- WHAT IS REQUIRED:
An exact reprint of every record below is required, with the pictures left out.
___ MATERIAL PROVIDED ___
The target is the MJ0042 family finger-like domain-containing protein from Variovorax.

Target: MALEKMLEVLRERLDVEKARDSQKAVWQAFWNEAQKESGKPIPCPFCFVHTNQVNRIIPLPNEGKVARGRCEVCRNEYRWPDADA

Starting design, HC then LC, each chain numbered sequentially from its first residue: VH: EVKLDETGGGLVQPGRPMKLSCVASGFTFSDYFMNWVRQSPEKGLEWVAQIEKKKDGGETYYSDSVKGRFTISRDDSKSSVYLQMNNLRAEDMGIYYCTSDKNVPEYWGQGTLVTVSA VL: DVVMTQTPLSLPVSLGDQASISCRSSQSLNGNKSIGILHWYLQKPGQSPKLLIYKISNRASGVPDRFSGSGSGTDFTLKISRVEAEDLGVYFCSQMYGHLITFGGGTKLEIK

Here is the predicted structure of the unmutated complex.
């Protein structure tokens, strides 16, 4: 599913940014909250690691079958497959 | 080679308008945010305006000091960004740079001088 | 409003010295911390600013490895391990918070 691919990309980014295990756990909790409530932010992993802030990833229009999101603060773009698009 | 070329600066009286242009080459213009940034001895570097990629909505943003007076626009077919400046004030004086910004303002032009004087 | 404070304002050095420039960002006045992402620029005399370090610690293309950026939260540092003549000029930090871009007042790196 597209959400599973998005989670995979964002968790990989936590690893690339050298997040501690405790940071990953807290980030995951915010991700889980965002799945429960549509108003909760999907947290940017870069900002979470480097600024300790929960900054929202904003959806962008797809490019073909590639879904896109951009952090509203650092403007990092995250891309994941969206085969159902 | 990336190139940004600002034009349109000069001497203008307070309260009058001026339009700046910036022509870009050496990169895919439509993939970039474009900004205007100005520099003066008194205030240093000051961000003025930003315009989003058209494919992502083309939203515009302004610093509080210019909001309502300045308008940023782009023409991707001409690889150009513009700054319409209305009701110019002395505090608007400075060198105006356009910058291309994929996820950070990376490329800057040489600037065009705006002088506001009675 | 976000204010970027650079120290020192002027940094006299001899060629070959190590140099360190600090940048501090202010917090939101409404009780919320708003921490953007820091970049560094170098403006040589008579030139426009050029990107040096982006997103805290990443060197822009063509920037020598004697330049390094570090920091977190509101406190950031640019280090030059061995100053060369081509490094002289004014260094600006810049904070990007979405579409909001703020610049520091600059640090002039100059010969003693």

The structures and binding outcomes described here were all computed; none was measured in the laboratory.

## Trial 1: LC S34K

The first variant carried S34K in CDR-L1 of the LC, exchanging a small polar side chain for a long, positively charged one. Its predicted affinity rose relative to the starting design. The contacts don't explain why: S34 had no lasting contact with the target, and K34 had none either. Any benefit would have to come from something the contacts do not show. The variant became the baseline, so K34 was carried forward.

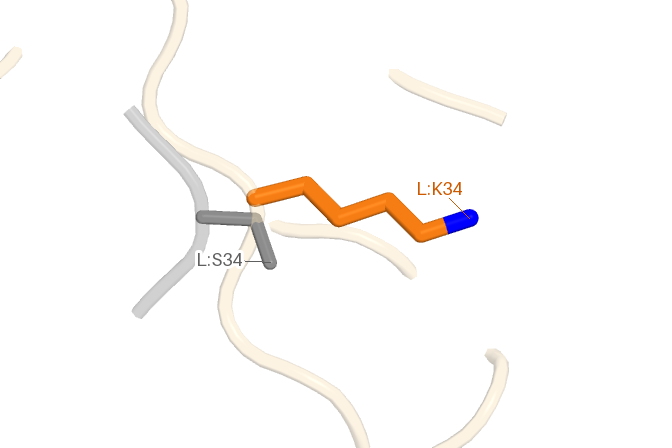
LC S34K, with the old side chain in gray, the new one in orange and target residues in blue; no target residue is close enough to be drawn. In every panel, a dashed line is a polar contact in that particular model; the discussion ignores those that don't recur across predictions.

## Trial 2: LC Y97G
___
- RESULT OF THIS TASK:
The target is the MJ0042 family finger-like domain-containing protein from Variovorax.

Target: MALEKMLEVLRERLDVEKARDSQKAVWQAFWNEAQKESGKPIPCPFCFVHTNQVNRIIPLPNEGKVARGRCEVCRNEYRWPDADA

Starting design, HC then LC, each chain numbered sequentially from its first residue: VH: EVKLDETGGGLVQPGRPMKLSCVASGFTFSDYFMNWVRQSPEKGLEWVAQIEKKKDGGETYYSDSVKGRFTISRDDSKSSVYLQMNNLRAEDMGIYYCTSDKNVPEYWGQGTLVTVSA VL: DVVMTQTPLSLPVSLGDQASISCRSSQSLNGNKSIGILHWYLQKPGQSPKLLIYKISNRASGVPDRFSGSGSGTDFTLKISRVEAEDLGVYFCSQMYGHLITFGGGTKLEIK

Here is the predicted structure of the unmutated complex.
């Protein structure tokens, strides 16, 4: 599913940014909250690691079958497959 | 080679308008945010305006000091960004740079001088 | 409003010295911390600013490895391990918070 691919990309980014295990756990909790409530932010992993802030990833229009999101603060773009698009 | 070329600066009286242009080459213009940034001895570097990629909505943003007076626009077919400046004030004086910004303002032009004087 | 404070304002050095420039960002006045992402620029005399370090610690293309950026939260540092003549000029930090871009007042790196 597209959400599973998005989670995979964002968790990989936590690893690339050298997040501690405790940071990953807290980030995951915010991700889980965002799945429960549509108003909760999907947290940017870069900002979470480097600024300790929960900054929202904003959806962008797809490019073909590639879904896109951009952090509203650092403007990092995250891309994941969206085969159902 | 990336190139940004600002034009349109000069001497203008307070309260009058001026339009700046910036022509870009050496990169895919439509993939970039474009900004205007100005520099003066008194205030240093000051961000003025930003315009989003058209494919992502083309939203515009302004610093509080210019909001309502300045308008940023782009023409991707001409690889150009513009700054319409209305009701110019002395505090608007400075060198105006356009910058291309994929996820950070990376490329800057040489600037065009705006002088506001009675 | 976000204010970027650079120290020192002027940094006299001899060629070959190590140099360190600090940048501090202010917090939101409404009780919320708003921490953007820091970049560094170098403006040589008579030139426009050029990107040096982006997103805290990443060197822009063509920037020598004697330049390094570090920091977190509101406190950031640019280090030059061995100053060369081509490094002289004014260094600006810049904070990007979405579409909001703020610049520091600059640090002039100059010969003693």

The structures and binding outcomes described here were all computed; none was measured in the laboratory.

## Trial 1: LC S34K

The first variant carried S34K in CDR-L1 of the LC, exchanging a small polar side chain for a long, positively charged one. Its predicted affinity rose relative to the starting design. The contacts don't explain why: S34 had no lasting contact with the target, and K34 had none either. Any benefit would have to come from something the contacts do not show. The variant became the baseline, so K34 was carried forward.

LC S34K, with the old side chain in gray, the new one in orange and target residues in blue; no target residue is close enough to be drawn. In every panel, a dashed line is a polar contact in that particular model; the discussion ignores those that don't recur across predictions.

## Trial 2: LC Y97G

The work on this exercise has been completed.